Asking questions is about more than getting answers. The way your doctor or nurse responds helps you find out whether he or she explains things in a way that's helpful.
Another good test of how easy it will be to communicate with your doctor and nurse is to ask them to repeat something — like instructions on taking a prescription or a diet you need to follow. You need to be sure your medical team is patient and wants you to understand rather than rushing you. Or ask the doctor if you can record instructions so you can play them back later to be sure you got everything.
Bring your health records from past doctors' offices to your first visit. (Or have your former docs send them ahead of time.) The doctor needs to know how you've been growing, what vaccines you've had, and about any illnesses, medications, and allergies.

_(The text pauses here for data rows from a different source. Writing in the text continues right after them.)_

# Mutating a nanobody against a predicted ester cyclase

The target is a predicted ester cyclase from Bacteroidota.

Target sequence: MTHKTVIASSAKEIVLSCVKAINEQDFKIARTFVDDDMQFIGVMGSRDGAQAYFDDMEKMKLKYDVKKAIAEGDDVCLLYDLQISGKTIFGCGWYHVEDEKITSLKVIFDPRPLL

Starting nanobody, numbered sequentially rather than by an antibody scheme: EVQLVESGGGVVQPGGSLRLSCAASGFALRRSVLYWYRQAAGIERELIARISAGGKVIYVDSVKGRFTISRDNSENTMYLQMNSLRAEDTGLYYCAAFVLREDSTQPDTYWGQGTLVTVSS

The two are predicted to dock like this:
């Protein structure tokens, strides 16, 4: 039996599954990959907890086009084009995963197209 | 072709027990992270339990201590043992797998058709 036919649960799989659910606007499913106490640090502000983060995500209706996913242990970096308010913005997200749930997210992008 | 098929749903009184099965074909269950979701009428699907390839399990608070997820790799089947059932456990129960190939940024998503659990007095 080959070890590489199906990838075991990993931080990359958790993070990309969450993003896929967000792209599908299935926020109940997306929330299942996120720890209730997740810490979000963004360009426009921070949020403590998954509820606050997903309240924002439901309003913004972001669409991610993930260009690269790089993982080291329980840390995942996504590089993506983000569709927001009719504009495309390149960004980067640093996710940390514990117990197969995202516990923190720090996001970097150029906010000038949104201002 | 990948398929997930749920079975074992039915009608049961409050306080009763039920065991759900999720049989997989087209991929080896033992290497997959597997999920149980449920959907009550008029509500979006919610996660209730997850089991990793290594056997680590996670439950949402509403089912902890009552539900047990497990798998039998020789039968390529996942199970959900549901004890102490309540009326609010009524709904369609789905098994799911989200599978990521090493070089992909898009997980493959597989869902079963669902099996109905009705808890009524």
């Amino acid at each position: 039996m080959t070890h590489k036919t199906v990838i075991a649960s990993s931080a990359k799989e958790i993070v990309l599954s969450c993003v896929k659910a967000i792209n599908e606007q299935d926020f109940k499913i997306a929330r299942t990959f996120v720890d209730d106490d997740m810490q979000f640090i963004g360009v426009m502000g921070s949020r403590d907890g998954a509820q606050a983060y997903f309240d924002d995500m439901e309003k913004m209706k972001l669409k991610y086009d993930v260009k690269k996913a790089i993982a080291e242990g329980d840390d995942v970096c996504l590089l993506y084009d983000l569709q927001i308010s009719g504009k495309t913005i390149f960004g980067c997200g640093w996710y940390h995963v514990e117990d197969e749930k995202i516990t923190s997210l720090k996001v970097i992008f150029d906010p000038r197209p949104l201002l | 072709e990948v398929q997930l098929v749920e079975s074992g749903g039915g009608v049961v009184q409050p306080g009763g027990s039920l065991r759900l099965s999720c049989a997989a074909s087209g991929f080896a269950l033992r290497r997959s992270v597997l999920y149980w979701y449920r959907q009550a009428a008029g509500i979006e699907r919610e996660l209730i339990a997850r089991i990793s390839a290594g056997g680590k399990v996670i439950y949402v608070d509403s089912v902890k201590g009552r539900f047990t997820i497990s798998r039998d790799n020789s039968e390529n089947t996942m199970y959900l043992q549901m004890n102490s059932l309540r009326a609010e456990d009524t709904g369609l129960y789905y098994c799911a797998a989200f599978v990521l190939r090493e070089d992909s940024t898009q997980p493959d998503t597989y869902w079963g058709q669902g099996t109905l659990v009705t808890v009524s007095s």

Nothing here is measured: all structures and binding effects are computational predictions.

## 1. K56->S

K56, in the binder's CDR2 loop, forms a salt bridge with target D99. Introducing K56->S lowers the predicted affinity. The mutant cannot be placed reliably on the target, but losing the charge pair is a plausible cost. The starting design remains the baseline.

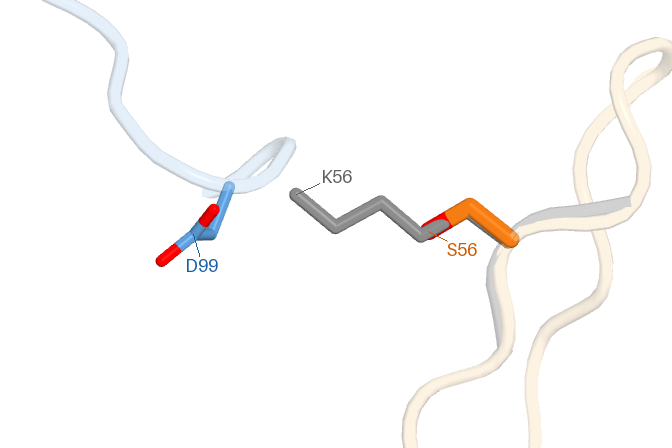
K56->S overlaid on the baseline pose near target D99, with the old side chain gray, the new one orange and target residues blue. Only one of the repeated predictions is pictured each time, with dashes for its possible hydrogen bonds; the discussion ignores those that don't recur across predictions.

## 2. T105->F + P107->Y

Talking of health records, this is a great time to start managing any medical conditions you have, including keeping track of when prescriptions need to be refilled.

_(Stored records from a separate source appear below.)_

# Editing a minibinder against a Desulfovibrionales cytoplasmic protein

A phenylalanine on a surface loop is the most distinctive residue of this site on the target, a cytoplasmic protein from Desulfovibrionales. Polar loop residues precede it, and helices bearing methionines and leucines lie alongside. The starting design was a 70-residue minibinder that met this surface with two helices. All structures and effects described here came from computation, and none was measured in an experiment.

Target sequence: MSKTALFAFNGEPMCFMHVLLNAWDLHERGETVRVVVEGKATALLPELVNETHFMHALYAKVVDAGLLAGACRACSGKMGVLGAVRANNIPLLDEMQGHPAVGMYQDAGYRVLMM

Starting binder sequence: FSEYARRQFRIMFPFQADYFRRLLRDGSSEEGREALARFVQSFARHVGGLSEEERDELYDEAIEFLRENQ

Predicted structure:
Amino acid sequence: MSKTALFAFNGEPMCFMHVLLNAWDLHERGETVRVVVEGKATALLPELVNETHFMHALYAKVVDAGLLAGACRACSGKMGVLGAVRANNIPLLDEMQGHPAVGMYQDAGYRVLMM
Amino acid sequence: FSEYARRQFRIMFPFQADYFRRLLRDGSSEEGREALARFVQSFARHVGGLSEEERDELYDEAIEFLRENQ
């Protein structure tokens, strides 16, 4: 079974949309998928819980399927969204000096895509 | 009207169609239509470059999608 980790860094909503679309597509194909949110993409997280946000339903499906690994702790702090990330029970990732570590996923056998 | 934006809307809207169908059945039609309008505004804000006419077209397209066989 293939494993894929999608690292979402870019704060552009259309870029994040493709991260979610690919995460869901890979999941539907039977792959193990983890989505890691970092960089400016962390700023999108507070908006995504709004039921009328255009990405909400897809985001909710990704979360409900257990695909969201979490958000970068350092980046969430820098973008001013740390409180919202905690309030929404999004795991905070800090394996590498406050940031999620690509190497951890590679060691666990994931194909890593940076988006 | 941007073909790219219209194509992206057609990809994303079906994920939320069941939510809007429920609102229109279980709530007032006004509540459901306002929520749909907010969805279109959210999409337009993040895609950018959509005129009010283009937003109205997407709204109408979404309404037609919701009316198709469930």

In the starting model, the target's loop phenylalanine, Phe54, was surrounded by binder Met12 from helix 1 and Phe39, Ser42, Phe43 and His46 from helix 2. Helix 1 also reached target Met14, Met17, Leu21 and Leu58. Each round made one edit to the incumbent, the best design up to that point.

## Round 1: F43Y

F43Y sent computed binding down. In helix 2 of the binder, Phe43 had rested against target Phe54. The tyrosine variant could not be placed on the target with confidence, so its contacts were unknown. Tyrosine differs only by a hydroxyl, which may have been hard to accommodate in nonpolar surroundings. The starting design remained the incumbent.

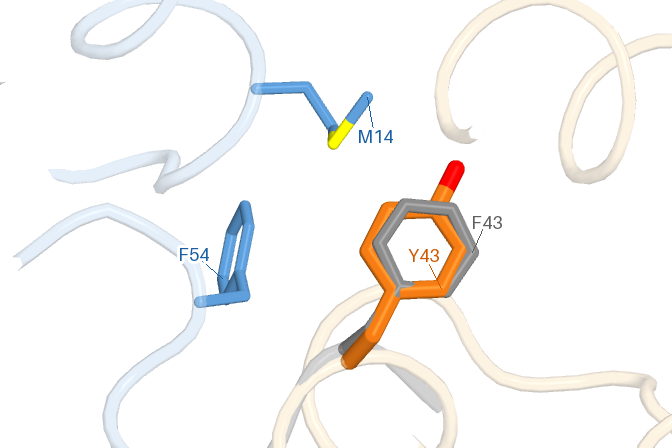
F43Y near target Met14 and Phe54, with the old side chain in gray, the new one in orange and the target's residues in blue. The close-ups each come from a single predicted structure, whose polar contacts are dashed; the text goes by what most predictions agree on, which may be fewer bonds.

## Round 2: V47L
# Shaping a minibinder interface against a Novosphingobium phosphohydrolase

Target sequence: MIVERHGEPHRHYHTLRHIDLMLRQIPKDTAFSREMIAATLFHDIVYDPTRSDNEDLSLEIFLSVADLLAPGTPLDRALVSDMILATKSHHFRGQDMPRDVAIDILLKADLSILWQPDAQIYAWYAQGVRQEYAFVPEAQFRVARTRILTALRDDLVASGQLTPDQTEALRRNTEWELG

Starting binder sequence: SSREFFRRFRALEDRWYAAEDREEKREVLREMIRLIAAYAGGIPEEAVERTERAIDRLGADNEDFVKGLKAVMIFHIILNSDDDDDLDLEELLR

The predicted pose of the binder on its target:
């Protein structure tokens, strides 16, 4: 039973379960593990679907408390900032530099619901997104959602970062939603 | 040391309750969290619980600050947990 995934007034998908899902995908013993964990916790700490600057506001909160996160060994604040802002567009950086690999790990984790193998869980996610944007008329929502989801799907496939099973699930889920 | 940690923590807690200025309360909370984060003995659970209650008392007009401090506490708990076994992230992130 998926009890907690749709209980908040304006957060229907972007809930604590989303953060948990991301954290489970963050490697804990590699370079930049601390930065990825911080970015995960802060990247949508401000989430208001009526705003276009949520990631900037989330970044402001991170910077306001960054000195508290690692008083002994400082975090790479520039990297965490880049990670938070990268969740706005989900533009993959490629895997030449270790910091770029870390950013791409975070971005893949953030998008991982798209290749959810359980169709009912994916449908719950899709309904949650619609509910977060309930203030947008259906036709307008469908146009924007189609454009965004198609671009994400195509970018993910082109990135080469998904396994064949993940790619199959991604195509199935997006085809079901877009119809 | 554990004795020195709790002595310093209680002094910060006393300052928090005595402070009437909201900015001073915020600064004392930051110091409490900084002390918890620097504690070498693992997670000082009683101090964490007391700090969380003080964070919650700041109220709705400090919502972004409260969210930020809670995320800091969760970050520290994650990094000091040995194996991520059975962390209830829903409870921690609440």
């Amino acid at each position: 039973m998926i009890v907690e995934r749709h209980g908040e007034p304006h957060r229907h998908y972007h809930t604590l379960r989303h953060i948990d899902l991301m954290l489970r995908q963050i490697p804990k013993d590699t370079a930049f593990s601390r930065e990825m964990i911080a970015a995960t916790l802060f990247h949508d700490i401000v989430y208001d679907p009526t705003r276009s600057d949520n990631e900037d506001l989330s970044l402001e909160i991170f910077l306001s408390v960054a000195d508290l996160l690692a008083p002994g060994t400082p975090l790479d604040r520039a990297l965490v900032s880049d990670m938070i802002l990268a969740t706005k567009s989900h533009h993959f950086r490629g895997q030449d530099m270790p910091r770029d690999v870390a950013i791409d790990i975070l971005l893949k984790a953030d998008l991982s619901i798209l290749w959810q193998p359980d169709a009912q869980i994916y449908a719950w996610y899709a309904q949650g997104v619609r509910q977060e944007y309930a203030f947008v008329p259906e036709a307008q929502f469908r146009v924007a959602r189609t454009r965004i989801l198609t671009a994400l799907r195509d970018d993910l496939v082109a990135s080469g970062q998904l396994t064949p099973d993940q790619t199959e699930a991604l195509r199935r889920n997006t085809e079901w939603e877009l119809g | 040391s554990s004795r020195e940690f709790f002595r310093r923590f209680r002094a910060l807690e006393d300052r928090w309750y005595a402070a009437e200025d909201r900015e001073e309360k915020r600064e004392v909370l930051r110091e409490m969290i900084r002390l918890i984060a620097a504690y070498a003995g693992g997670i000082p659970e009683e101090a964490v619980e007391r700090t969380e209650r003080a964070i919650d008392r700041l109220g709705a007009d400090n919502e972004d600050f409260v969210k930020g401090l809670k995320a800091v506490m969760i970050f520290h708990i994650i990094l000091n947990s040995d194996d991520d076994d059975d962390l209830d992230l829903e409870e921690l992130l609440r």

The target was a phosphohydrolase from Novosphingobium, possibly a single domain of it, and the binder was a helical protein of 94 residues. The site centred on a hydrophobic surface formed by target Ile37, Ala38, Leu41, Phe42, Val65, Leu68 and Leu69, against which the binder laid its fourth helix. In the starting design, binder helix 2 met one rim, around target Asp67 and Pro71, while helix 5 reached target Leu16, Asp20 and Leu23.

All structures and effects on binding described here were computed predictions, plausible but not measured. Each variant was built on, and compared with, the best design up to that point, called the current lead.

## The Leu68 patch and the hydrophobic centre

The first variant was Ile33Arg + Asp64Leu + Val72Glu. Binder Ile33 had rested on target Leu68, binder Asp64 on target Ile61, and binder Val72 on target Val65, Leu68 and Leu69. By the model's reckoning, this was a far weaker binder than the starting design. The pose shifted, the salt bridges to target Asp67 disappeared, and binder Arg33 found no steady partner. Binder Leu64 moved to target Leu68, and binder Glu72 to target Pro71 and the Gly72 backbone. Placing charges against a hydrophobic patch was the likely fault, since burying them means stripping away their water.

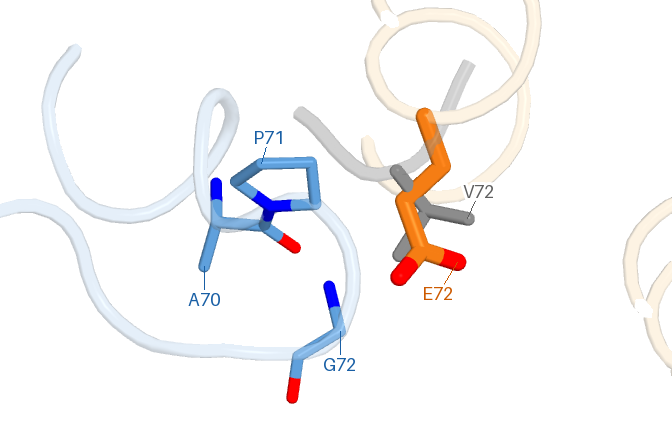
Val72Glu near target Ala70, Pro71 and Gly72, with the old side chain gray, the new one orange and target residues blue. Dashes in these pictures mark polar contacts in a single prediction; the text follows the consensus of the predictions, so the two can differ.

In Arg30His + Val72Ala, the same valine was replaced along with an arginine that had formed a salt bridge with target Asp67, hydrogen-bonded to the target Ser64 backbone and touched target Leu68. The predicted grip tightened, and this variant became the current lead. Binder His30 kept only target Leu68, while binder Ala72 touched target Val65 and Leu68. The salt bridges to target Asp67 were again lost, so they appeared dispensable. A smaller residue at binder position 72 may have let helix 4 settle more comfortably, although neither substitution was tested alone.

Parents and Other Entourage Types
If your parents know you want to see a new doc, they probably realize you want to be in charge. This is a good time to talk to them about spending time alone with the doctor, or even going to the doctor's office on your own if you're old enough.
If your mom or dad is in the room for part of the visit, answer as many of the doctor's questions as possible yourself, rather than waiting for your parent to speak up. The doctor wants to know how you're feeling and what's going on with you, not what a parent thinks you're feeling. Sometimes parents have a tendency to jump in. Most of the time they don't mean to take over. They're just so used to answering questions because they've been doing it since you were a kid.
If you feel like you can't answer a doctor's questions honestly while someone else is in the room, tell your doctor what's really going on once you're alone. Most doctors understand that teens need time alone with a doctor, and many will ask parents to give the two of you private time.
Switch and Switch Again?
Did you find a new doctor only to realize after a few visits that he or she isn't what you expected? You're not locked in — switch again. It's important to find someone you trust, feel comfortable with, and can develop a close relationship with as you get older.
With all the changes going on in your mind, body, and life, your doctor will be a valuable resource for years to come. So naturally you want someone you can connect with and stay with for a long time. There's really no better place to turn when you have concerns about health than a doctor who has known you for a while.